The market correctly understood Sondhi’s remarks - and the attendant talk to allow more competitors to knock down Shin Satellite’s monopoly status - as a gambit to buy back the Singapore investment company’s interest at a discount.

Thai Communications Minister Sitthichai Pookaiyaudom confirmed yesterday that his government had had an “unofficial talk” with Temasek in this regard. Temasek declined to comment.

At 7.7 baht a share, Shin Satellite stock is trading 9 percent higher than immediately after Sondhi’s remarks.

Buying back the stake in the satellite operator, if that is what is needed to cool the anger of the Thai public, might be a sensible move, politically.
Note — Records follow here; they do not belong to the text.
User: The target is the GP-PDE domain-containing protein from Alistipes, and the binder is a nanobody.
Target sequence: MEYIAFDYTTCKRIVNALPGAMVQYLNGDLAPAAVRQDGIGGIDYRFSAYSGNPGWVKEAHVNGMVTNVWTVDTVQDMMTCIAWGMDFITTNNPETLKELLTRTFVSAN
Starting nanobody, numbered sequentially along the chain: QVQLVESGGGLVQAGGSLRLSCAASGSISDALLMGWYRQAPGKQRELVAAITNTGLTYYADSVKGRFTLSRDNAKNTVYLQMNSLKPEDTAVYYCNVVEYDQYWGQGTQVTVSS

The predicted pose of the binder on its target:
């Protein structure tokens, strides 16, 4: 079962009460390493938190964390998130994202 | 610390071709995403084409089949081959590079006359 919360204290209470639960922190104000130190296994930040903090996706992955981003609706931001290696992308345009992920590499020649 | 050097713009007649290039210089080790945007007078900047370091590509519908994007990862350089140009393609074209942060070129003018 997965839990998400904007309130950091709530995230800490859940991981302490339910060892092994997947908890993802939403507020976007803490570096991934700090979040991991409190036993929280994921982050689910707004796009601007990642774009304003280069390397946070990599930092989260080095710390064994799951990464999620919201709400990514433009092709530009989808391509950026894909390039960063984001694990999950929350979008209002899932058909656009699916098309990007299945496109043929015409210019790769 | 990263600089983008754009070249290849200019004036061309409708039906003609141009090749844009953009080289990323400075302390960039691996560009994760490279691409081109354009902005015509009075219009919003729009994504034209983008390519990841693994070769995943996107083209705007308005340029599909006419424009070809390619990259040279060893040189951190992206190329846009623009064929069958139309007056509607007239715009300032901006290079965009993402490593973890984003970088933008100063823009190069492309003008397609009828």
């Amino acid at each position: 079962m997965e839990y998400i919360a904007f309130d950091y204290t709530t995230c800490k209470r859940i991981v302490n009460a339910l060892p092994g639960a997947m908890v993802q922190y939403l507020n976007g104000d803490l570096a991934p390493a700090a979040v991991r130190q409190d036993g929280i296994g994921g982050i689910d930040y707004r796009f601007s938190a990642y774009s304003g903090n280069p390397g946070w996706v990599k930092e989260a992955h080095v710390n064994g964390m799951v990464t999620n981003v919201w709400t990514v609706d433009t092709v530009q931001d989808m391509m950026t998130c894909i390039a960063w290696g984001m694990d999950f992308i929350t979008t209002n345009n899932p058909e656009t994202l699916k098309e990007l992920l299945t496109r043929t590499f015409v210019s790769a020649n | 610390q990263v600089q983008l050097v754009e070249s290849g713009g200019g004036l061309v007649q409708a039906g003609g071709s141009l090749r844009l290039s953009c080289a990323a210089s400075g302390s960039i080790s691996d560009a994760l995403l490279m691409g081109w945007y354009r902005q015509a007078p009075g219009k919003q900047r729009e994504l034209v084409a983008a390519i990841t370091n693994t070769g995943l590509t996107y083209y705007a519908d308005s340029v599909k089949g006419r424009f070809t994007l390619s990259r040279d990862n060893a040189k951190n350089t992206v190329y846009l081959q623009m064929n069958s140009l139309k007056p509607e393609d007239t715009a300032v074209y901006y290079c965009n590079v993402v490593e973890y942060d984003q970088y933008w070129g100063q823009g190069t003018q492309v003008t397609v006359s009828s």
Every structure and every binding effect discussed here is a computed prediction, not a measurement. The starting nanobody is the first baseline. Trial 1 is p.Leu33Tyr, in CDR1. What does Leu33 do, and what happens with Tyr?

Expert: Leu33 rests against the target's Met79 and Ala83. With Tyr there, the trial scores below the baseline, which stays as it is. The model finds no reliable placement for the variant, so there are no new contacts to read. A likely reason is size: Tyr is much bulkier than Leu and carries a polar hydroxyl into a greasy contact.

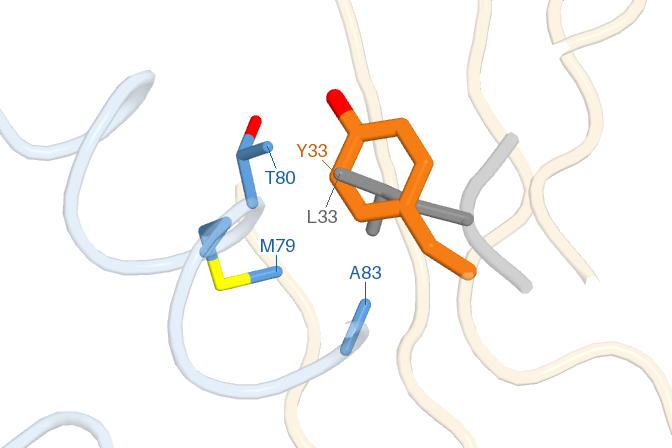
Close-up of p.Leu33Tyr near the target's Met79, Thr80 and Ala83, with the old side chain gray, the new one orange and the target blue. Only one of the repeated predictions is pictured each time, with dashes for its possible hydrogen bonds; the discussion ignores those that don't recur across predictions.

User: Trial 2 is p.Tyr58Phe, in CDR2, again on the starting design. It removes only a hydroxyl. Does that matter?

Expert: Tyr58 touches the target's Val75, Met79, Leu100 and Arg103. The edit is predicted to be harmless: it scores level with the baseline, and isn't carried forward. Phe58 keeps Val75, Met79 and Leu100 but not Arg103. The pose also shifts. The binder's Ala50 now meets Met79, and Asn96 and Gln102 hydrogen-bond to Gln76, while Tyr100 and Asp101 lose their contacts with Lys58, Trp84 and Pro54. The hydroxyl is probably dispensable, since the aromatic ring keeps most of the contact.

On the other hand, if it becomes the first step in the unravelling, piece by piece, of the entire 130 billion baht ($3.9 billion) Shin Corp. deal, ties between Thailand and Singapore may be further strained.

Relations between the two Southeast Asian nations have become frayed to a point where Thailand’s loss to Singapore in a recent soccer game became fodder for conspiracy theories involving satellites and eavesdropping.
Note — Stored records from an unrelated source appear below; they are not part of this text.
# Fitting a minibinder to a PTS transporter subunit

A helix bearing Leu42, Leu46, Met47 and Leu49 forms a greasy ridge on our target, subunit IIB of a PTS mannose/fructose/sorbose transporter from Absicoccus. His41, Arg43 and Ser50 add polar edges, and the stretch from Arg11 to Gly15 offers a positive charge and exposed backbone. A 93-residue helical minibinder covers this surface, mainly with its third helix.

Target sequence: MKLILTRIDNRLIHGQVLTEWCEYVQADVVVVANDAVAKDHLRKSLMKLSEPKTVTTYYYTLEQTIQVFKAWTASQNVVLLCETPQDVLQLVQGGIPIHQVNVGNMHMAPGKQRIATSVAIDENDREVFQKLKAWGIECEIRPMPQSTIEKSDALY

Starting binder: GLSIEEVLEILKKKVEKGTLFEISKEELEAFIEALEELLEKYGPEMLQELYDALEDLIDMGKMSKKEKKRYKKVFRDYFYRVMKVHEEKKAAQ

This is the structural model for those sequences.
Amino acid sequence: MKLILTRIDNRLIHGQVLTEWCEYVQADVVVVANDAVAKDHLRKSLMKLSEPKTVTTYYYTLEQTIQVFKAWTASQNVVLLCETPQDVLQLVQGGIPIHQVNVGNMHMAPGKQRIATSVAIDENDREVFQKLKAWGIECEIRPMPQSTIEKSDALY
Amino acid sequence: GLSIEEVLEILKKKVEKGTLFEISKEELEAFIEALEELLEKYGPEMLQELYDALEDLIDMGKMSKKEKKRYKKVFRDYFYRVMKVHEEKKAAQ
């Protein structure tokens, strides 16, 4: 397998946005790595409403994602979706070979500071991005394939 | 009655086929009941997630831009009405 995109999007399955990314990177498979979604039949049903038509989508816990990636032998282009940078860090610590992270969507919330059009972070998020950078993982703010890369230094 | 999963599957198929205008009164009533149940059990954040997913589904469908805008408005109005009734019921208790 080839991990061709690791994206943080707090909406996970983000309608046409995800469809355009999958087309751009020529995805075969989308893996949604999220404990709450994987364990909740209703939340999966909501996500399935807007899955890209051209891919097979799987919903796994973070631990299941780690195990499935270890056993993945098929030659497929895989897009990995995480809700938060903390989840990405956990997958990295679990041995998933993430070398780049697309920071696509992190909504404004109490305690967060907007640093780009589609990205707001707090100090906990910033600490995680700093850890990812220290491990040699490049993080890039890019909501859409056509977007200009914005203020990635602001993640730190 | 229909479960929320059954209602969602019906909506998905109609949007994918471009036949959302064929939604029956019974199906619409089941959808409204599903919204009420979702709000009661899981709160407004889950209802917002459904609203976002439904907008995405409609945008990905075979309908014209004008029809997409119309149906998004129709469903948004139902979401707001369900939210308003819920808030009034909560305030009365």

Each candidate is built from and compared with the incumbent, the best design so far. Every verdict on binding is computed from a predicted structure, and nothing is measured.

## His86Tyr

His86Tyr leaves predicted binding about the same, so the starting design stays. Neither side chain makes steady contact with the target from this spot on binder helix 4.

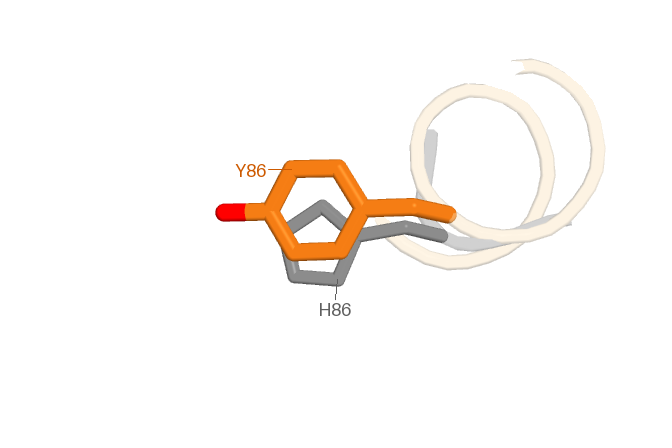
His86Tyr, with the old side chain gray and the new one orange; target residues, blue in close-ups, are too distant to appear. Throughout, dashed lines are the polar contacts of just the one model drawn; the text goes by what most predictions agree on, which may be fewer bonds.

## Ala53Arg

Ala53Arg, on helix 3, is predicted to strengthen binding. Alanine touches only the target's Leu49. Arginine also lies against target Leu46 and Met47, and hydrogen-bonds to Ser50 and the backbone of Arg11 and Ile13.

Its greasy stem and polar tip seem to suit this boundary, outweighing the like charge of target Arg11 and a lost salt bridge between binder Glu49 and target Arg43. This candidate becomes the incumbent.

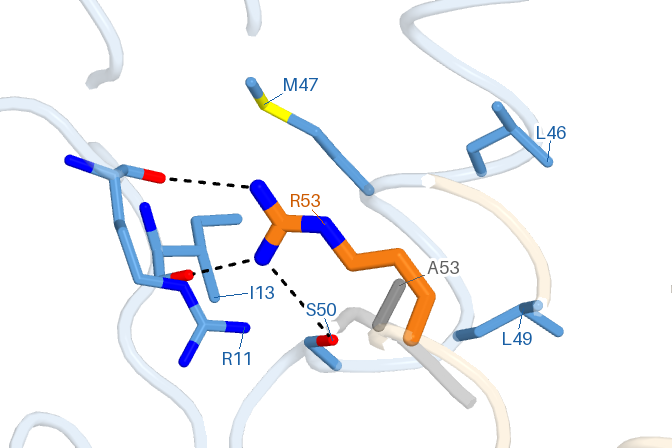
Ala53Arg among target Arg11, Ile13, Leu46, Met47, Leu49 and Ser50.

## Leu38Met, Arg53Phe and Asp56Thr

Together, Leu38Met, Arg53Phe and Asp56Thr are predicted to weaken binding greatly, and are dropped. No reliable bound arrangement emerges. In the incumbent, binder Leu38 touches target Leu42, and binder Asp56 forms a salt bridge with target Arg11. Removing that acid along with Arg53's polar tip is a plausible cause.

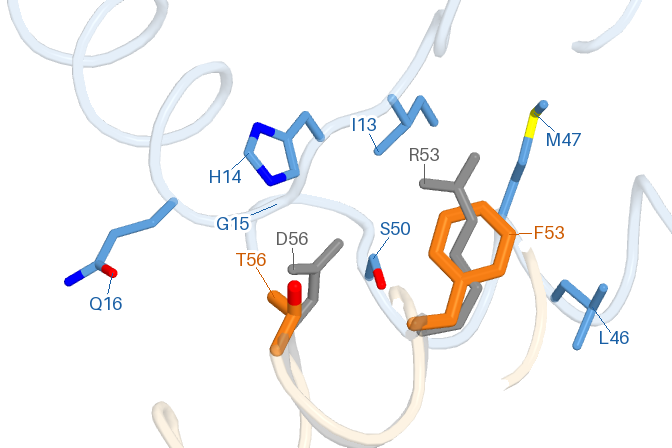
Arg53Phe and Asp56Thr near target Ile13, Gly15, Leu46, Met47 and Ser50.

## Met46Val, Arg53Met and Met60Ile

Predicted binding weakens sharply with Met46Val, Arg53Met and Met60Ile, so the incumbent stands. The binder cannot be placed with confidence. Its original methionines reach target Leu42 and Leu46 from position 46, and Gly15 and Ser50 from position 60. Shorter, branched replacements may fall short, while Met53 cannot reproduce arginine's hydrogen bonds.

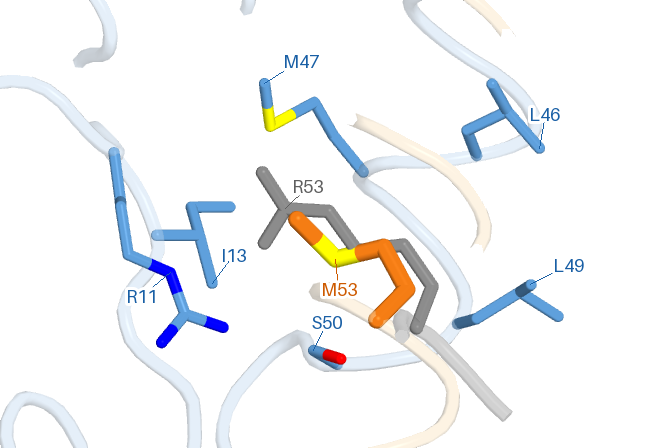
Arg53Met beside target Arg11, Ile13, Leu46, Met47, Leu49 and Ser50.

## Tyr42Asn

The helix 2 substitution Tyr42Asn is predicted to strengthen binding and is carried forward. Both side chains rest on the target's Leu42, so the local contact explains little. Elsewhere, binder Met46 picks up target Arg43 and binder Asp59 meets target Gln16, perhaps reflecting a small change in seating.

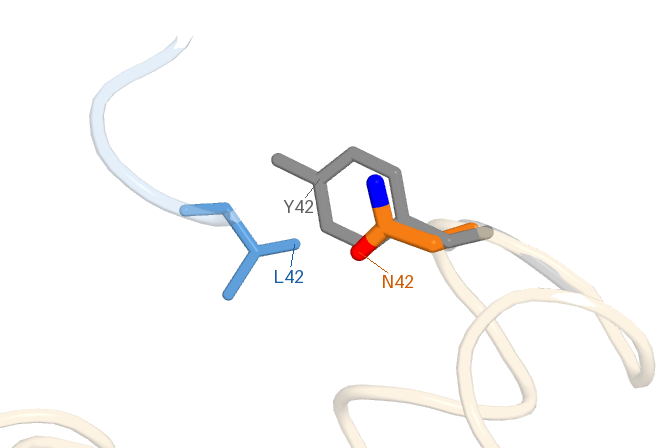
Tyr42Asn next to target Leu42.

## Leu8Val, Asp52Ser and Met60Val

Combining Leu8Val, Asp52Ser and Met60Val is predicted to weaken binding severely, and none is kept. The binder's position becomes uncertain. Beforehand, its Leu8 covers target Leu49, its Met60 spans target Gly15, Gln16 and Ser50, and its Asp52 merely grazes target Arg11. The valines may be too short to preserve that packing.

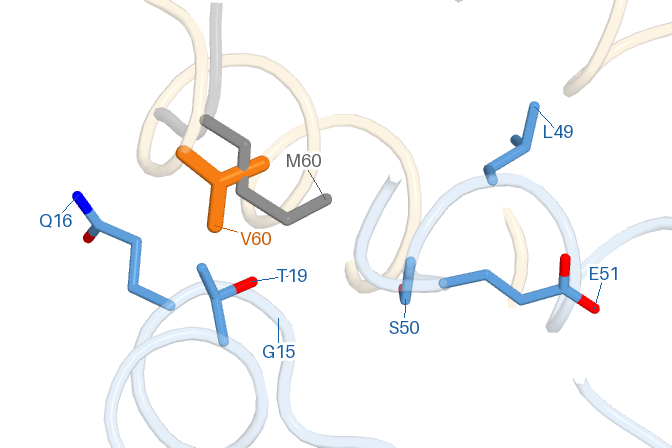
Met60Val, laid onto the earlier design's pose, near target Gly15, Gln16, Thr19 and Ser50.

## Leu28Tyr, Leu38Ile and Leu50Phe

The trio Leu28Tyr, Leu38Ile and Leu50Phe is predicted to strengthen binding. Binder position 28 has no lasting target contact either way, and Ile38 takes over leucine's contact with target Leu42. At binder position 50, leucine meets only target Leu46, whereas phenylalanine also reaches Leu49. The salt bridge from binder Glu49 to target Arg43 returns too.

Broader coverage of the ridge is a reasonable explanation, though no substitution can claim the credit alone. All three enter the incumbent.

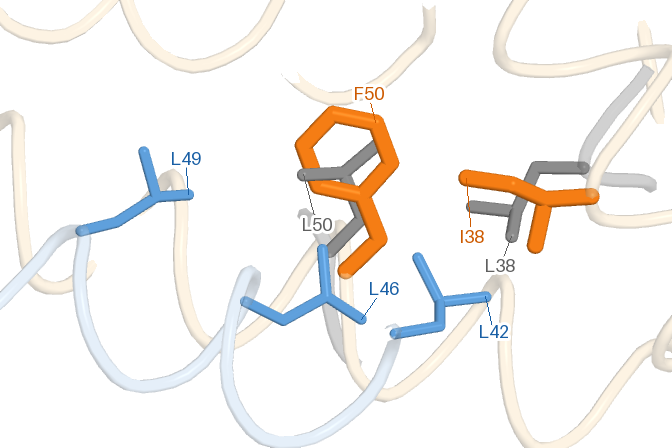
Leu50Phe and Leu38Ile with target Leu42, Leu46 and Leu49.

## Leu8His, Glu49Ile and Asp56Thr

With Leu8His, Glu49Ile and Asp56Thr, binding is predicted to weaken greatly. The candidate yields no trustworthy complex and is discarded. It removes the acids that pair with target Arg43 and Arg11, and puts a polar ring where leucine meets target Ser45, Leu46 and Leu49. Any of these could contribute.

“The joke going around the Thai team is that their game plan might have been `discovered’ by their opponents prior to the match,” said the Nation, an English-language newspaper published in Bangkok.

Who will buy Shin Satellite if Temasek does agree to sell? Investors wouldn’t mind if it’s a Thai company or a group of buyers. They wouldn’t want the new owner to be the state.

Governments, military or civilian, tend to fill up boards of directors with bureaucrats. That’s the last thing Shin Satellite needs as it tries to make a success out of Ipstar, the $405 million orbiter it launched in August 2005.

Ipstar is designed to offer high-speed wireless Internet services in remote locations. For more people to use this expensive technology, China and India must subsidise rural customers for their equipment costs, Credit Suisse analysts Colin Mccallum and Chate Benchavitvilai said this month.

The analysts raised Shin Satellite to “outperform” from “neutral” after China International Trust & Investment Corp. and GE Capital Equity Investments Ltd. offered to take a similar company, Hong Kong-based Asia Satellite Telecommunications Holdings Ltd., private for HK$2.3 billion ($296 million).

Asia Satellite’s share price is 1.66 times book value, compared with 0.66 for Shin, which also offers phone services in the potentially fast-growing markets of Cambodia and Laos.

Someone’s going to make money out of this low-hanging Thai fruit. Sondhi doesn’t want it to be Temasek.

(Andy Mukherjee is a Bloomberg News columnist. The opinions expressed are his own.)